Rate-Concentration Graphs and Advanced Concepts

This page expands on rate-concentration graphs for different reaction orders and introduces more advanced concepts in chemical kinetics.

For zero-order reactions, the rate-concentration graph is a horizontal line, as the rate is constant regardless of concentration. The rate equation for a zero-order reaction is:

Example: rate = k[A]⁰ = k

For first-order reactions, the rate-concentration graph is a straight line passing through the origin, with the gradient equal to the rate constant k. The rate equation for a first-order reaction is:

Example: rate = k[A]¹

Second-order reactions have a more complex rate-concentration relationship, and the rate constant cannot be directly determined from the graph. The rate equation for a second-order reaction is:

Example: rate = k[A]²

The page then introduces the concept of clock reactions, where the time from the start to a visual change is measured and assumed to represent the initial rate.
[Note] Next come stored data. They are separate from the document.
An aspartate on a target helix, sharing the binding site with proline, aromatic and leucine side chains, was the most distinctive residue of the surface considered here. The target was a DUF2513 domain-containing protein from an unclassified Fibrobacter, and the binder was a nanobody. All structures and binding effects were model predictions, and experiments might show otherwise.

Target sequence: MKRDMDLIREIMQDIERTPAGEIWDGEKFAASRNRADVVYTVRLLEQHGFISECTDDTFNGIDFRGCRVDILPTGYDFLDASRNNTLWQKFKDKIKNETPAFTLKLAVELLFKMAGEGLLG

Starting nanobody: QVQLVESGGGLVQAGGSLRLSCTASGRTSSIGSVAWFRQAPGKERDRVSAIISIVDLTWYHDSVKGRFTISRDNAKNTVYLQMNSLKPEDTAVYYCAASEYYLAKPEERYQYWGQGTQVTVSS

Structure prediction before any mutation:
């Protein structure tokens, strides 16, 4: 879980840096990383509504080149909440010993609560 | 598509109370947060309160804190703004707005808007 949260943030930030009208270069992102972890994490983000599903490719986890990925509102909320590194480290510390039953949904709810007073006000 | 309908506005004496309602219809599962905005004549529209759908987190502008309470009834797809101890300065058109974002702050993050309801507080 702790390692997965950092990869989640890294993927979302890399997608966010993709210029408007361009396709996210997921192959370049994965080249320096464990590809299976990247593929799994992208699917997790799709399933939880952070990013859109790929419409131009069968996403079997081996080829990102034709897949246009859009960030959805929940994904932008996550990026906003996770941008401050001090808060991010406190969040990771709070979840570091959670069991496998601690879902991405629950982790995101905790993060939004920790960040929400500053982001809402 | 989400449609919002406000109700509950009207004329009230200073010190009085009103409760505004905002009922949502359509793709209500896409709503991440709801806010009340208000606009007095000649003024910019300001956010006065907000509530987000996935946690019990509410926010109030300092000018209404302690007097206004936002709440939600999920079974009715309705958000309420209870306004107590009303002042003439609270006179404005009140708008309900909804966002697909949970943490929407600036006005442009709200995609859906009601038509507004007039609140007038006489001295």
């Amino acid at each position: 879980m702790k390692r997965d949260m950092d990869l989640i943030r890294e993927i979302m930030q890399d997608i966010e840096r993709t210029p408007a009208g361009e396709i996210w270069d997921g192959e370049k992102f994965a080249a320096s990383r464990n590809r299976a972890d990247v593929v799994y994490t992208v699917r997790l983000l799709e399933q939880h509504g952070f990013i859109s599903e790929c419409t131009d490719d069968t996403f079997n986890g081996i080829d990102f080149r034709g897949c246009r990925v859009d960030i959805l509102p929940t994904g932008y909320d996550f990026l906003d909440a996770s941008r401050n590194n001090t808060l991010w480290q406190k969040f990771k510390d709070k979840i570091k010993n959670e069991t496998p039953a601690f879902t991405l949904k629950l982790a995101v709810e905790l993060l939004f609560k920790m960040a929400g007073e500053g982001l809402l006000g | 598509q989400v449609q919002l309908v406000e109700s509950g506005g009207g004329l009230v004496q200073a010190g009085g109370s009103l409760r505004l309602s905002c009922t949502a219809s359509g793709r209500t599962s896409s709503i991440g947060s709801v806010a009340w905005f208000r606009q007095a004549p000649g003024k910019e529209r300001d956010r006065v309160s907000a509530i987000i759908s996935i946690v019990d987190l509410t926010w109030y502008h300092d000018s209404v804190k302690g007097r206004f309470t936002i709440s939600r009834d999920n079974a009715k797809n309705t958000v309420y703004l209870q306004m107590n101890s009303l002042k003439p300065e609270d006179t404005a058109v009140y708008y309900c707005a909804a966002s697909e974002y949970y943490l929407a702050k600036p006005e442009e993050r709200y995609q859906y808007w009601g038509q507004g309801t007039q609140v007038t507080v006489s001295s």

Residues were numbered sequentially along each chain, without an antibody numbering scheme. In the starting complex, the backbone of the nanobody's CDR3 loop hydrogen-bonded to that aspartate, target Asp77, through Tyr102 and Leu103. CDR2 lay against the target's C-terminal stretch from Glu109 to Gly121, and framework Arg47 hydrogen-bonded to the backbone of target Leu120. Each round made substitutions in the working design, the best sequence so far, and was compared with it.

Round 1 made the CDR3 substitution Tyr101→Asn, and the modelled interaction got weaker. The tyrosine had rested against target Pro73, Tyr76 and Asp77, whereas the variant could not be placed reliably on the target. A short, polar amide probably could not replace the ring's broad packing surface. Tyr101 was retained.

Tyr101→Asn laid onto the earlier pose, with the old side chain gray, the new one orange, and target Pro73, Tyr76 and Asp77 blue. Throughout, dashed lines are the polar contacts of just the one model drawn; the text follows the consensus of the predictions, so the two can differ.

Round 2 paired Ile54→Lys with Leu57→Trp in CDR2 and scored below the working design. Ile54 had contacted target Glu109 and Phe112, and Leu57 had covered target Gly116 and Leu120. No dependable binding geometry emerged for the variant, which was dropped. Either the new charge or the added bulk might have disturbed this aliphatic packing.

Definition: Rate Determining Step: The slowest step in a reaction mechanism, which determines the overall reaction rate.

The rate equation only includes reacting species involved in the rate-determining step.
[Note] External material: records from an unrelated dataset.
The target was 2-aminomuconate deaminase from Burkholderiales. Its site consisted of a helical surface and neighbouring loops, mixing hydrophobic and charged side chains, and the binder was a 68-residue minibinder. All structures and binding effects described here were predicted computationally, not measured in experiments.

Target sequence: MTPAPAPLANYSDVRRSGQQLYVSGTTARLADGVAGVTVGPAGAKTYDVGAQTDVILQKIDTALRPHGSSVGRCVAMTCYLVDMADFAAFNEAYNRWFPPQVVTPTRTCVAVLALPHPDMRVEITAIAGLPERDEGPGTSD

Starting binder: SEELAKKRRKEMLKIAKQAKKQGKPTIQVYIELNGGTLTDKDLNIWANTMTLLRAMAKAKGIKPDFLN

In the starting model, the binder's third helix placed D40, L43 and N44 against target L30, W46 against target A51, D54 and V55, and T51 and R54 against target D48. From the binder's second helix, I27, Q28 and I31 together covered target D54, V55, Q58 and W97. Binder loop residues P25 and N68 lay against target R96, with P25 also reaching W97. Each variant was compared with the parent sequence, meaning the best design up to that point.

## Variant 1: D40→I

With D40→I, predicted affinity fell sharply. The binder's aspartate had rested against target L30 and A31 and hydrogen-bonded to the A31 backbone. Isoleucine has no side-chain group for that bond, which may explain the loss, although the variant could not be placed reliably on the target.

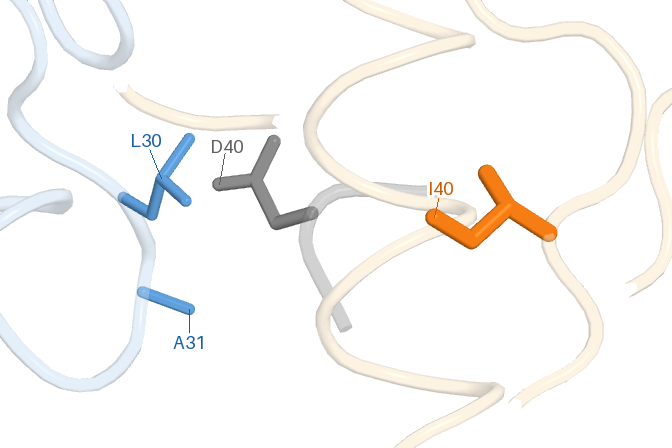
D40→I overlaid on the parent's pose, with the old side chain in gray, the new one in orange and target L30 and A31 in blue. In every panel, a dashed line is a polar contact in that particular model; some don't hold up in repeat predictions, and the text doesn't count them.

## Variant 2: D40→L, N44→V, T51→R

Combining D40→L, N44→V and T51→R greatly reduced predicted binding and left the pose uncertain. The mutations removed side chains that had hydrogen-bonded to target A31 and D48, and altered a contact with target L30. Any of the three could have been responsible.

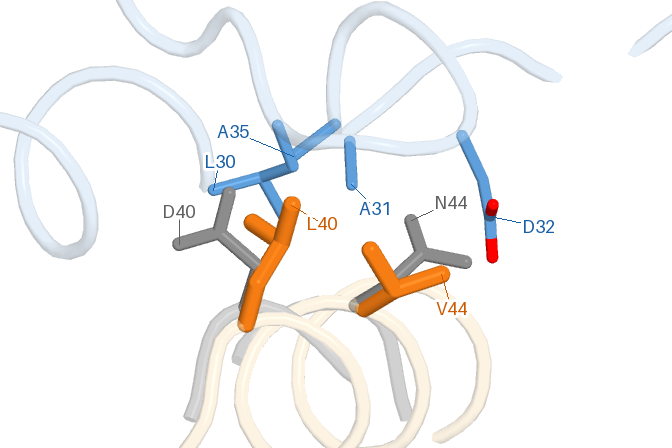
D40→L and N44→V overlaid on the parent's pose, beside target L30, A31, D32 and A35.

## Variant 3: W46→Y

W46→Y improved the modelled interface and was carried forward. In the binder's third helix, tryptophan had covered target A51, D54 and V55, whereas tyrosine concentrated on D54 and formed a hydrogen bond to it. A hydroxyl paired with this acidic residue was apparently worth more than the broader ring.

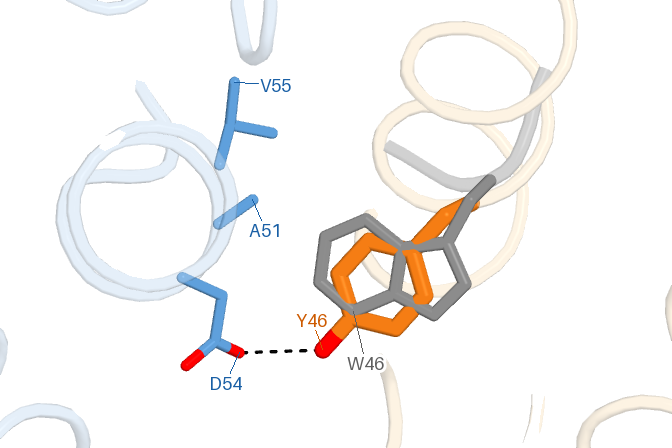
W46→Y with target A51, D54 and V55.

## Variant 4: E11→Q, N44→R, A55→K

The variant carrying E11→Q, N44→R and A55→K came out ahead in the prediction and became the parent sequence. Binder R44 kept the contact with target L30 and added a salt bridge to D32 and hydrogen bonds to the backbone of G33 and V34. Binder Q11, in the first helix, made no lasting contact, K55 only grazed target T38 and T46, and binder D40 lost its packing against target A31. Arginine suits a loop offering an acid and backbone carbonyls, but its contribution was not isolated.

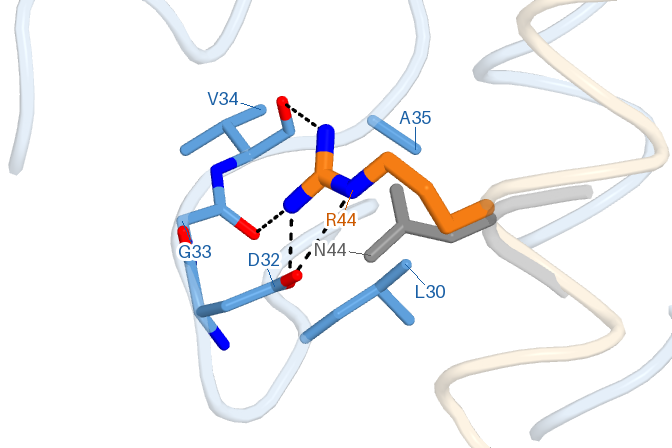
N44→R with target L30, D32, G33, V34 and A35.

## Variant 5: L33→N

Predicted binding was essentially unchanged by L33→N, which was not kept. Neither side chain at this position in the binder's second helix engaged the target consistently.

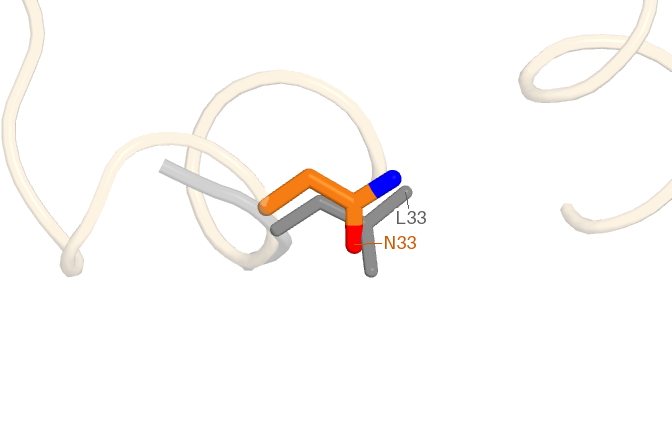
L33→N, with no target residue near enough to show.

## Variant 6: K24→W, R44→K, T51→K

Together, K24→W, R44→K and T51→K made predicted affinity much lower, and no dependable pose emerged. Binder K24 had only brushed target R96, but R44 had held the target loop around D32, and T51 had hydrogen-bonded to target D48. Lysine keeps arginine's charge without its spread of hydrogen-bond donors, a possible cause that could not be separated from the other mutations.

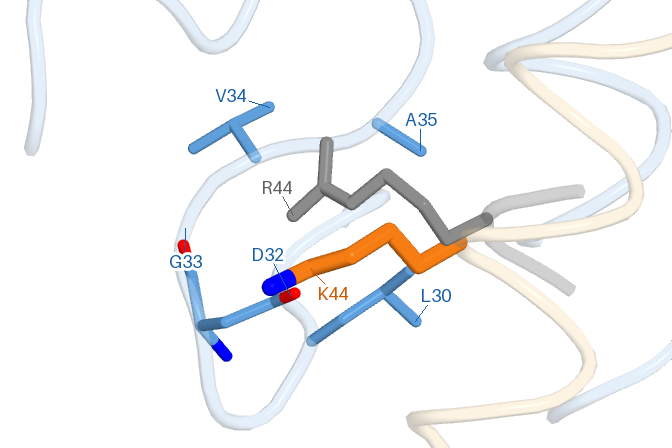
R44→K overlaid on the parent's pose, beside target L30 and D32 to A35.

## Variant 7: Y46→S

The Arrhenius equation is introduced, relating reaction rate to temperature and activation energy:

Example: ln k = -Ea/RT + ln A

Where:

• k is the rate constant
• Ea is the activation energy
• R is the gas constant
• T is the temperature
• A is the pre-exponential factor

Highlight: The Arrhenius equation takes into account the frequency of collisions with the correct orientation and represents the proportion of molecules that exceed the activation energy and have sufficient energy for a reaction to take place.

The page concludes by showing how to determine the activation energy from an Arrhenius plot, where the gradient is equal to -Ea/R.

Rates of Reaction

This page introduces the concept of reaction rates and explores different reaction orders. It explains how concentration affects reaction rate for zero, first, and second-order reactions.

The rate of a reaction is defined as the quantity reacted or produced over time, or the change in concentration over time. The page then delves into the characteristics of different reaction orders:

Definition: Zero-order reaction: The concentration of the reactant has no effect on the rate.

Definition: First-order reaction: The rate depends on the reactant concentration to the power of 1. If the concentration doubles, the reaction rate increases by a factor of 2.

Definition: Second-order reaction: The rate depends on the concentration raised to the power of 2. If the concentration doubles, the reaction rate increases by a factor of 4.

The overall order of a reaction is the sum of the orders of each reactant. The page also introduces the concept of initial rate and provides concentration-time graphs for different reaction orders.

Highlight: For first-order reactions, the time for the concentration to halve (half-life) is constant.

The rate constant for a first-order reaction can be calculated from the half-life using the equation:

Example: K = ln(2) / t½

The page concludes with concentration-time graphs for zero, first, and second-order reactions, illustrating how the reaction rate changes over time for each order.